Extracted records
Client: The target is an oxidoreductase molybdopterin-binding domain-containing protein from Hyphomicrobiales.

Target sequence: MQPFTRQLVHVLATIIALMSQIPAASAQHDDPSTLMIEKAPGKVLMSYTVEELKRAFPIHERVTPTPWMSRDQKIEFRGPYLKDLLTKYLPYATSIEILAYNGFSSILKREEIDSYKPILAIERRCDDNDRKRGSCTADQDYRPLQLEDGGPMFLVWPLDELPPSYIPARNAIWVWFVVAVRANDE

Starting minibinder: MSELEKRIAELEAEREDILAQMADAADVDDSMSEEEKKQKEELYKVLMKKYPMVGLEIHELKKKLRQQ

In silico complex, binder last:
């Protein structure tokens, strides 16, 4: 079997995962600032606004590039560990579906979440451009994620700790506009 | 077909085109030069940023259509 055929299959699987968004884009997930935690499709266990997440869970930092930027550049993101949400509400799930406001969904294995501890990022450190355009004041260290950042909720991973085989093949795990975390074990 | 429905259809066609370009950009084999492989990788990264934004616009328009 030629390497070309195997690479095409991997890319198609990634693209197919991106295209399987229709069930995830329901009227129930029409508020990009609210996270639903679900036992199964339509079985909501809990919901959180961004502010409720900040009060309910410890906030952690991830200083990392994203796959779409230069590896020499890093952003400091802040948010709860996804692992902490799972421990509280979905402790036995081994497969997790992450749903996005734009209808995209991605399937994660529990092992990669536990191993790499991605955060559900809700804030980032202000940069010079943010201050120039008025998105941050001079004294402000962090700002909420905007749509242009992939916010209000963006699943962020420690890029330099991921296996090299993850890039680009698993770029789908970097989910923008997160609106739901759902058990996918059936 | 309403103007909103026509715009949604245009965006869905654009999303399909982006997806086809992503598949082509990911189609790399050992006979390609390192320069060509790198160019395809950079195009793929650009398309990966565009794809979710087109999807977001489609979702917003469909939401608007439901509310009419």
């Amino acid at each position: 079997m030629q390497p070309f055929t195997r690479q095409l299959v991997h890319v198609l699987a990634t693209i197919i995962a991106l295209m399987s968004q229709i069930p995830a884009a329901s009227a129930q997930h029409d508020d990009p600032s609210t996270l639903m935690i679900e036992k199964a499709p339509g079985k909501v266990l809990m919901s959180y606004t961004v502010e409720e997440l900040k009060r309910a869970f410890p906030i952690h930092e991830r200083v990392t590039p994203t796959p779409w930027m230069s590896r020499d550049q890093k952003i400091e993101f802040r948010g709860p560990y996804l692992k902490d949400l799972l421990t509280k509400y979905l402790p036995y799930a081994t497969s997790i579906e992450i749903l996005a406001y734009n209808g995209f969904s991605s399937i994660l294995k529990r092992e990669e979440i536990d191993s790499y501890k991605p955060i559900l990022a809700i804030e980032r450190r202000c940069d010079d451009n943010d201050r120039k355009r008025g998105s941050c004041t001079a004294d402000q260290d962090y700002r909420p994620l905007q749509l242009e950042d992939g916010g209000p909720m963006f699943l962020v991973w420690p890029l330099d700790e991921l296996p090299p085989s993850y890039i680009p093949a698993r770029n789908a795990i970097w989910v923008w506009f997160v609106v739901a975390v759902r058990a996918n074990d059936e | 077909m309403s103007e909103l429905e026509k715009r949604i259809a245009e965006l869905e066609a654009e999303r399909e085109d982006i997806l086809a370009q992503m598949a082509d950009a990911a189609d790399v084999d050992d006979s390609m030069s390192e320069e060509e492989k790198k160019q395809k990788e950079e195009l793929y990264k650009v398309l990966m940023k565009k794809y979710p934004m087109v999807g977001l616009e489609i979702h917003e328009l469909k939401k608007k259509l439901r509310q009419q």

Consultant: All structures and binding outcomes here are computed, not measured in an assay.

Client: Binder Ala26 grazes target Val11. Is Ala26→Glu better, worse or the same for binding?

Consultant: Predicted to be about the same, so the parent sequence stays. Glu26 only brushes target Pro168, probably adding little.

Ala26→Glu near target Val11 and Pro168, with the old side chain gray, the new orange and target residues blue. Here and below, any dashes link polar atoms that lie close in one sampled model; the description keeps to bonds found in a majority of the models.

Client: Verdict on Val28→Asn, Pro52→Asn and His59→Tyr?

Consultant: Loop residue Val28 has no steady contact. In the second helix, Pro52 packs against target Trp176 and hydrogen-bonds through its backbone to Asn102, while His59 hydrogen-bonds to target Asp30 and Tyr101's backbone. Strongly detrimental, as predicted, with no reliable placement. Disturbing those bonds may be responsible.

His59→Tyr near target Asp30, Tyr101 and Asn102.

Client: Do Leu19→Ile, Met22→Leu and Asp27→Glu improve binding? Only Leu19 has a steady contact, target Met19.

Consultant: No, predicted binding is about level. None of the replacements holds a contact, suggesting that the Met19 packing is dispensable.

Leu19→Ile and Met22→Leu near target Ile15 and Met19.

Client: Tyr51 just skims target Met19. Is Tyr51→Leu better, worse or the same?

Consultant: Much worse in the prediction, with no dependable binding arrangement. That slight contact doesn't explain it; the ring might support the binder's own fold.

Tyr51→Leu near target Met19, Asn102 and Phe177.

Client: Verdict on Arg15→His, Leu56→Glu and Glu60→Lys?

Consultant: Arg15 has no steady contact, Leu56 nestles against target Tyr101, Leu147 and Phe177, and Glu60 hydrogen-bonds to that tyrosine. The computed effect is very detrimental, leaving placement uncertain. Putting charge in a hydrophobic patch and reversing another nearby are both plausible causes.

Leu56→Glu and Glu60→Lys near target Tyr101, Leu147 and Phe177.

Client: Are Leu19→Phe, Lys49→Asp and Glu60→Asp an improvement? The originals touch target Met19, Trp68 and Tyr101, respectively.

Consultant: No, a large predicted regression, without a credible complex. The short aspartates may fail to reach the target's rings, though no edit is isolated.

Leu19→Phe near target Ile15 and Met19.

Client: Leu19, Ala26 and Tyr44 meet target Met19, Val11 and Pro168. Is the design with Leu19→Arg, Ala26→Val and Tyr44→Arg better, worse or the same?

* **TASK TO COMPLETE**:
Your task is to retype, exactly and only, the lines from the one with "Leu19→Phe near target Ile15 and Met19." through the final line above.

* **SOLUTION FOR THIS PROBLEM**:
Leu19→Phe near target Ile15 and Met19.

Client: Leu19, Ala26 and Tyr44 meet target Met19, Val11 and Pro168. Is the design with Leu19→Arg, Ala26→Val and Tyr44→Arg better, worse or the same?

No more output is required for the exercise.